Shattered Donkeys
By Pat Racimora on September 16, 2008 at 1:30 AM in Barack Obama, Democratic Nomination, Democratic Party
Has your lack of support for Barack Obama cost you any highly valued friends?
Social psychologists have long pondered the nature of interpersonal relationships, often using diagrams and theories that turn the vibrant concept of “friendship” into bare mathematical equations. But I have always liked my Dad’s simple definition best: “Friends are the people you really look forward to breaking bread with over and over again.”
Of course, people usually bond based on at least one shared interest, but I have never had a friend with whom I was aligned about everything.
So to be treated like a traitor, to be scorned and socially banished by a few of the people I cared about the most, has been heartbreaking.
They cannot understand why I don’t see a great and inspiring leader who would turn our country around within a short time after taking office. I never put it this way to them, but I looked carefully at Obama’s fast rise and see someone who is self-serving first and foremost and who gives a great speech (off a teleprompter–without it, not so much) and whose career has been built on expediency with heavy-handed support from some very bad players.

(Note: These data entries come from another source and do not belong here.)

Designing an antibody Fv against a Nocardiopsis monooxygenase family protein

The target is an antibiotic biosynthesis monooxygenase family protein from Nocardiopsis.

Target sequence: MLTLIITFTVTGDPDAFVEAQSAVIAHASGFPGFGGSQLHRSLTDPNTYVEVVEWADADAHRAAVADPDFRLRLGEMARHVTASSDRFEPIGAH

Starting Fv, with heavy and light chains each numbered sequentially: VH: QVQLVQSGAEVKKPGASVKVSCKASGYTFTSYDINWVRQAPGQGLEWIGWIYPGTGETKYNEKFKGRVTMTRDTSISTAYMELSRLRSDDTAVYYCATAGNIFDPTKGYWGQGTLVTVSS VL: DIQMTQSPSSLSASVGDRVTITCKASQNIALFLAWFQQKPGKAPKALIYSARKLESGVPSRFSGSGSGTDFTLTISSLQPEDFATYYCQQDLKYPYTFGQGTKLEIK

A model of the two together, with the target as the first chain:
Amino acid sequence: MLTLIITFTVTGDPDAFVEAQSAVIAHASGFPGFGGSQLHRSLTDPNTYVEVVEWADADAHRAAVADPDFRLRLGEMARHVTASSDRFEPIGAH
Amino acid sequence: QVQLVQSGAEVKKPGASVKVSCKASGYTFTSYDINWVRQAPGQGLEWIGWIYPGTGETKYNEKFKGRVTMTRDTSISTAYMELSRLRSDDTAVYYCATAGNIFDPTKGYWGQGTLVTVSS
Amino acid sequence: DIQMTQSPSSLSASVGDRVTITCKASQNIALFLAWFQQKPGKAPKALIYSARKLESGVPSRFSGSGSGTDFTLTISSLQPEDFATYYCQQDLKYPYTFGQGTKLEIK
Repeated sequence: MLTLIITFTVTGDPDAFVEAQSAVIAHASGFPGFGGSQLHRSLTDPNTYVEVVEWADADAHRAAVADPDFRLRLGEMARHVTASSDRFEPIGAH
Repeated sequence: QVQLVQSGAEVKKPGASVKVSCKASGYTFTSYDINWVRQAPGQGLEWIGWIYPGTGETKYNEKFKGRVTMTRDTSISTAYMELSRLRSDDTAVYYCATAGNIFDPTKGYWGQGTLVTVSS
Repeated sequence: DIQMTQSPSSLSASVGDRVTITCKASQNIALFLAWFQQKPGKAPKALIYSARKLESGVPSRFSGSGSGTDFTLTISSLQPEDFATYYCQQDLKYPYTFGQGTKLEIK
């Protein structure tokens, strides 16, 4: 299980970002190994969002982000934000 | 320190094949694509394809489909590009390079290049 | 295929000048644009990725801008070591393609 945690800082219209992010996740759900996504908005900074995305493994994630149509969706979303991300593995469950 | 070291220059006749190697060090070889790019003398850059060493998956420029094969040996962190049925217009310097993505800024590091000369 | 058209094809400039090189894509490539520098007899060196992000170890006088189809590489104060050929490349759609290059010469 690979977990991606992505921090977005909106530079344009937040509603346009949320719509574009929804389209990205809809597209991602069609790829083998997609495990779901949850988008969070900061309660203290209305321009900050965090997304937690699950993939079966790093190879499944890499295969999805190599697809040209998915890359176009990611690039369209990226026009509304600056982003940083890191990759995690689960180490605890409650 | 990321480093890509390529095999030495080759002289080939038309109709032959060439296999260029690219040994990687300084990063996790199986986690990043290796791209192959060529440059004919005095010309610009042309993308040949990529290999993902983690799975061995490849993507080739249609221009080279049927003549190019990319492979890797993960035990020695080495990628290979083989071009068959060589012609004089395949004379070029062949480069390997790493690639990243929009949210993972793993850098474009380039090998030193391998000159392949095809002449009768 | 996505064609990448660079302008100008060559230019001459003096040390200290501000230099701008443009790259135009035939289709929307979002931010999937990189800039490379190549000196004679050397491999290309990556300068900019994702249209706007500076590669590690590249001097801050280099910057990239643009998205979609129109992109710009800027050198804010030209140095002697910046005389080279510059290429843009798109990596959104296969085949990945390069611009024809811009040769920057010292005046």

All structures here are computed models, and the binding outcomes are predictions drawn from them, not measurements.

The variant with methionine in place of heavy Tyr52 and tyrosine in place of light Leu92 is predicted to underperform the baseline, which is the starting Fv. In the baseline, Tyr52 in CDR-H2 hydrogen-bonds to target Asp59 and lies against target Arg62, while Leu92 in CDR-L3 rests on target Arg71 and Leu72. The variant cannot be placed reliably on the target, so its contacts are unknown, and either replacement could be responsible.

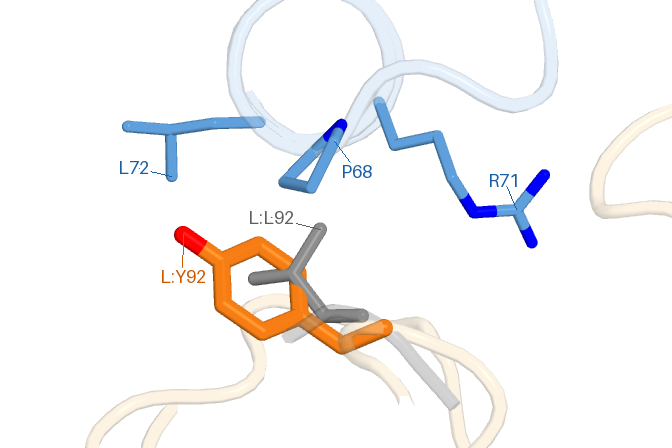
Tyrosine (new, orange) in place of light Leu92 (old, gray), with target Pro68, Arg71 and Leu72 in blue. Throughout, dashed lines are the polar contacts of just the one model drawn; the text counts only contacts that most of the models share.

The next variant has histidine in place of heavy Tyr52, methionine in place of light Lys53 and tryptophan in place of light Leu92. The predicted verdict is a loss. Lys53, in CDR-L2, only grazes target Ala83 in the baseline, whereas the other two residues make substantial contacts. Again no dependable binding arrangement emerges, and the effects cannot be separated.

I’ve lived a long while, and I have always been deeply involved in politics. I have never encountered anything like this, not even with my Republicans friends in 2000 and 2004. We simply decided that “Friendships Trump Politics,” and agreed not to squabble.
Maybe the old saw about how you know someone is a real friend—“Someone who will visit you in the hospital”—is not quite right. Maybe the new version should be “Someone who keeps caring about you even though you disagree about Barack Obama.”